Masaryk’s description of love is anything but glamorous: love is work, he says! His rhetoric sharply counterposes that of his Nationalist peers, who sought to win a vigorous nation the way medieval knights won sainthoods. Masaryk was adamant the Czechoslovak nation would not be founded on lofty ideals or heroic actions: these are, by definition, limited to the exceptional person, whereas the democratic nation-state required the commitment of every person, from the highest to the lowest, with each contributing in his own capacity towards the common good. It’s a position not unlike that spelled out by George Eliot in the end of Middlemarch, when the narrator reflects on Dorothea’s unfulfilled dreams:
Her full nature, like that river of which Cyrus broke the strength, spent itself in channels which had no great name on the earth. But the effect of her being on those around her was incalculably diffusive: for the growing good of the world is partly dependent on unhistoric acts; and that things are not so ill with you and me as they might have been, is half owing to the number who lived faithfully a hidden life, and rest in unvisited tombs.

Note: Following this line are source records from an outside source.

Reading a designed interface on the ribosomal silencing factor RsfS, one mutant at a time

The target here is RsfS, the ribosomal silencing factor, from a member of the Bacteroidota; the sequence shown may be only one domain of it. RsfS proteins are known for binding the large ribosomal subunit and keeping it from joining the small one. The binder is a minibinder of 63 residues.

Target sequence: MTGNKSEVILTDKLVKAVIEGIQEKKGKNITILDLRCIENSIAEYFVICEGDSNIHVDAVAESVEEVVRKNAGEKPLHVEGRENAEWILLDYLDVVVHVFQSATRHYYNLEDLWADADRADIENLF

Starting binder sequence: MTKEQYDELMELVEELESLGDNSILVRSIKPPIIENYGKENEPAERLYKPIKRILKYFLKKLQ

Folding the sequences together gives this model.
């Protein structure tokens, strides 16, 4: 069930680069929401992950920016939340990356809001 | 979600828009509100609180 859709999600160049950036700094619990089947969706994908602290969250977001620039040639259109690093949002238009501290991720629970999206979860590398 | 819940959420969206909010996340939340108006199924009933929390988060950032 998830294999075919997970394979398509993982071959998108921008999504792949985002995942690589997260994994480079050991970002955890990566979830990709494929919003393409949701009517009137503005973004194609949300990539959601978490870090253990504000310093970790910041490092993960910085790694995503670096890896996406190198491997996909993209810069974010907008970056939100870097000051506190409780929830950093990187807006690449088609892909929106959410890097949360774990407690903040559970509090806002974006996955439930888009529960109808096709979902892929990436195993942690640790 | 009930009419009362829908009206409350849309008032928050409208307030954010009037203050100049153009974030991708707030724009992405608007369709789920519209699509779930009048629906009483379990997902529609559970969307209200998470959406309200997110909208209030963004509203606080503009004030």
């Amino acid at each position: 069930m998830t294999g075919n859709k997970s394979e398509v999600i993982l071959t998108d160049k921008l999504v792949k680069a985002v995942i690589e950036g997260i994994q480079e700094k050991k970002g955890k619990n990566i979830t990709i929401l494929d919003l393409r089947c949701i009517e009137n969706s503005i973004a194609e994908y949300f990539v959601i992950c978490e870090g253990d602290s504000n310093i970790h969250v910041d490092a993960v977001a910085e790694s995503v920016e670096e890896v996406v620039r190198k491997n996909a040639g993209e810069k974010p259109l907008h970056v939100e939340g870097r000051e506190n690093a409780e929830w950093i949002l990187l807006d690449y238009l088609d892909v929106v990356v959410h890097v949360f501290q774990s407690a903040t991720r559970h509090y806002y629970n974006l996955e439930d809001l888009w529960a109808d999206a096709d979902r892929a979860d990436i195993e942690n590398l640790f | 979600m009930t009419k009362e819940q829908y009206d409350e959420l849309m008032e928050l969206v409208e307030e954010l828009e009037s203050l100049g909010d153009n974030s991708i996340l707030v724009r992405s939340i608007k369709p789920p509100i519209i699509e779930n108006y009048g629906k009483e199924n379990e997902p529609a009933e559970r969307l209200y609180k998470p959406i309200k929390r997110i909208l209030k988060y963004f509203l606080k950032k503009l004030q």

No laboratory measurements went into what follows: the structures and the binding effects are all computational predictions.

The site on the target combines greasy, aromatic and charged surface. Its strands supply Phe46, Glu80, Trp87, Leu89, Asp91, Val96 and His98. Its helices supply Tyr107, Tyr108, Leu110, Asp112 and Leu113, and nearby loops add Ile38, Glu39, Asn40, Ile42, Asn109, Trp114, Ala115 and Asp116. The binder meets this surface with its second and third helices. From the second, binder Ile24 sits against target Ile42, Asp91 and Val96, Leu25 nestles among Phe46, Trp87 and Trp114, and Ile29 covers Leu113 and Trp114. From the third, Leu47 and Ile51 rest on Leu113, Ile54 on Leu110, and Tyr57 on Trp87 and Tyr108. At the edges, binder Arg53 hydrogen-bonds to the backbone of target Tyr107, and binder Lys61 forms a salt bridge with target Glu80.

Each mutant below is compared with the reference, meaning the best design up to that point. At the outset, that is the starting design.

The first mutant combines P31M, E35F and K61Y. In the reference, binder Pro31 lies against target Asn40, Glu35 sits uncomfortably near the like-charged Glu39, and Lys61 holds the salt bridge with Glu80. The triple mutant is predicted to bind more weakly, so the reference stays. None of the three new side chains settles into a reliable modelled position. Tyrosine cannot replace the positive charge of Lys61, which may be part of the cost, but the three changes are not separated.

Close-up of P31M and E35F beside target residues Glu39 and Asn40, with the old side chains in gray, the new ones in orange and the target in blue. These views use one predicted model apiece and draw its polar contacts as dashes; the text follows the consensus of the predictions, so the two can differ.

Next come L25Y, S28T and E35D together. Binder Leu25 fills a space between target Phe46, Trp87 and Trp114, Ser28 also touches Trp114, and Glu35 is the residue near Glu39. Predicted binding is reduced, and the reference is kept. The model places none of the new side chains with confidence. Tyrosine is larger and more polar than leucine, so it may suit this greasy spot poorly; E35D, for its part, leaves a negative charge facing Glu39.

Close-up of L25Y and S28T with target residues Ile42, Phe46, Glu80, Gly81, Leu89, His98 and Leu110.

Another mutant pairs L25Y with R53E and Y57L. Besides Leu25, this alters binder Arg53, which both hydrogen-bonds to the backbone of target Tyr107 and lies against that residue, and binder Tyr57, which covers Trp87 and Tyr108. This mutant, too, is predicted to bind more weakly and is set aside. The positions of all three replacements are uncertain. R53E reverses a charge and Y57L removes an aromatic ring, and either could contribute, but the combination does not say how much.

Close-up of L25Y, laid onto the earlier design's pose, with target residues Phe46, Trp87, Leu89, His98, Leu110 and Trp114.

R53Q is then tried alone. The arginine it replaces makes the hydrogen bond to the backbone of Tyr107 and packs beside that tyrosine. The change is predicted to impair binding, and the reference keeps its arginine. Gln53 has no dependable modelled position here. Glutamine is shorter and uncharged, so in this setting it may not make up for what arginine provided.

However bright his calls for democracy, certain archaisms of thought take some of the lustre off Masaryk’s ideas. While denouncing as anti-human Nietszche’s view that all peoples and nations are everywhere waging a “struggle for existence”, he clings to a narrow Czechoslovakianism, selectively read back into the historical record from the time of the Hussite Brethren onward. Perhaps he imagined it should all lead to a happy brotherhood of peoples, but in essentialising the authentic expression of cultural identity, the nation-state drew red lines between previously fluid associations of dissimilar peoples who had otherwise been unified by tradition or geography. The logic of cultural purity having been accepted, there were only two possibilities: either the extermination of the (supposedly) foreign elements from the nation-state, or the mixing and diminishing of all its constituents. Both happened in the 20th century. Both disprove—or at least obsolete—Masaryk’s notion that we can obtain definitive philosophical answers from culturally-scoped premises.

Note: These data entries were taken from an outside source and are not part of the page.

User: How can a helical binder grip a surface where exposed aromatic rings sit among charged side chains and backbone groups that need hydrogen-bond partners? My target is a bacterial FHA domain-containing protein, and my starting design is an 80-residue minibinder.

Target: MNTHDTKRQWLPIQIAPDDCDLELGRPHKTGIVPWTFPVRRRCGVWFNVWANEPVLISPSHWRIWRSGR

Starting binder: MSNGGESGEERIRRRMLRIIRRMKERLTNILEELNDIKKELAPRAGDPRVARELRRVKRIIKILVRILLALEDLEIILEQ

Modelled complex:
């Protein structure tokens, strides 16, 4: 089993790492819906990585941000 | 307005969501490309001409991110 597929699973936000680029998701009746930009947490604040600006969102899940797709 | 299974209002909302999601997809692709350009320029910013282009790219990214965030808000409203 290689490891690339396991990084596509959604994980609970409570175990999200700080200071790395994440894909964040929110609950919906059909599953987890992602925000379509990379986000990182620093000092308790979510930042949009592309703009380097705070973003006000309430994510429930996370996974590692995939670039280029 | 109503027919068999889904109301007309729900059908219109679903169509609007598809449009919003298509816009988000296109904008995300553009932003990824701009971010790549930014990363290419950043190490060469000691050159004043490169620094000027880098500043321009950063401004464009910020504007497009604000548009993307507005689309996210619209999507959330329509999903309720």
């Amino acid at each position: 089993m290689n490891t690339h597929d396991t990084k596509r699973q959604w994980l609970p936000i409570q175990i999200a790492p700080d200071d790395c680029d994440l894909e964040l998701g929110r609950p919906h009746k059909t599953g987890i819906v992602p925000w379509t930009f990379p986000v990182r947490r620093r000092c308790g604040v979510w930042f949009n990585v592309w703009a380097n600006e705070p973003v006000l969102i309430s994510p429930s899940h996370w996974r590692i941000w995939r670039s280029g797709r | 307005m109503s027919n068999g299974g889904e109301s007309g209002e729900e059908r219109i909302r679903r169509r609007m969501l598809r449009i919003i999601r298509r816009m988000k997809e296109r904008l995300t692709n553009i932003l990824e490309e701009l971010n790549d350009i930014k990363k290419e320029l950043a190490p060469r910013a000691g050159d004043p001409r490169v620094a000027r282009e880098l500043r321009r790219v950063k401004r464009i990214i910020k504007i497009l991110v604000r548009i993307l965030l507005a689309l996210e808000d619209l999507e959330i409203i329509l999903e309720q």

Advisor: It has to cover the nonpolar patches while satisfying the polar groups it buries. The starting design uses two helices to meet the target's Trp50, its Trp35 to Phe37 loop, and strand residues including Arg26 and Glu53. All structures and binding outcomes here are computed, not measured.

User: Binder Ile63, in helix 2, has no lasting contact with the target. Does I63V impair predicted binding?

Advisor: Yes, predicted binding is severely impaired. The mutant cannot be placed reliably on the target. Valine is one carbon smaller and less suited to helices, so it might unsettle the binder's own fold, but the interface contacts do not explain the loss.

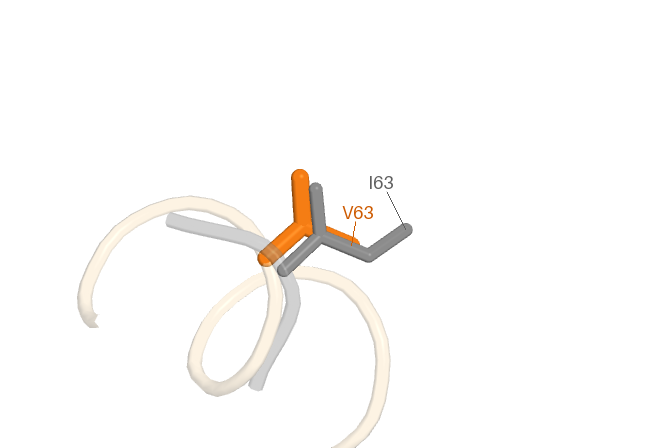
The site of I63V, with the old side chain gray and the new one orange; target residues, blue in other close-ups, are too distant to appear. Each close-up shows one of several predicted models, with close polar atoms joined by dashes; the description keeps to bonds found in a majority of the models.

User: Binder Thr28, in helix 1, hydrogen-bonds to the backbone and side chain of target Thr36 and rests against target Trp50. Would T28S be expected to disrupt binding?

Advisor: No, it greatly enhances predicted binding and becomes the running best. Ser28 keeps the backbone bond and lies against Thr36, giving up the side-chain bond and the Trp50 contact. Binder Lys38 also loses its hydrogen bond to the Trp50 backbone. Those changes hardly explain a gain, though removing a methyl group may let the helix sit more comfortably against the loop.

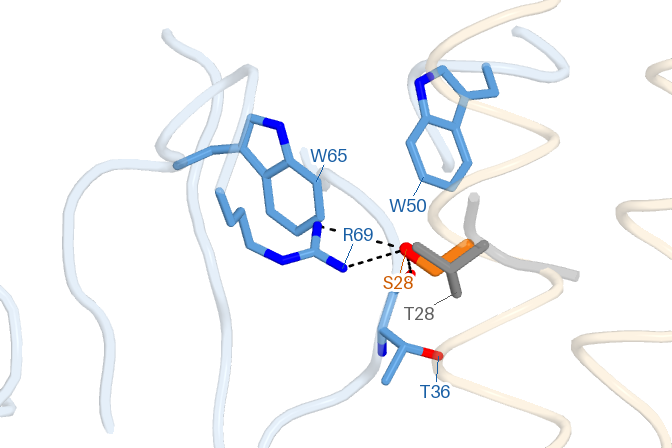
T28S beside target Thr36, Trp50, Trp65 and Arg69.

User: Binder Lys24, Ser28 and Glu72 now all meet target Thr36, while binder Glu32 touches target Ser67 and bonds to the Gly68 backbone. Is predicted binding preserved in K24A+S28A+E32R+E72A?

Democracy, like any other political philosophy, seeks mastery over the past by engaging in myth-making. It depends upon a belief that we are born into a social contract, that we have certain responsibilities towards each other, that we take a personal stake in the instruments of politics and society, that our representatives are the best and fairest selections from among our ranks, that we won fateful conflicts against the totalitarian alternatives. Now we have entered a late stage of globalisation. Now consumerism, rather than culture, is the prime determinant of social reality. We don’t depend on our neighbours like we once had to. Modern society—saturating, lonely, atomising—molds us into a state of perfect indifference to one another. Where are Masaryk’s conditions for a convivial, moral democracy? They are nowhere to be seen. We transact more than we cooperate. Perhaps we are living in a time where such moral concepts have been utterly superseded—and it is Nietszche, much to Masaryk’s disdain, who gets the last laugh.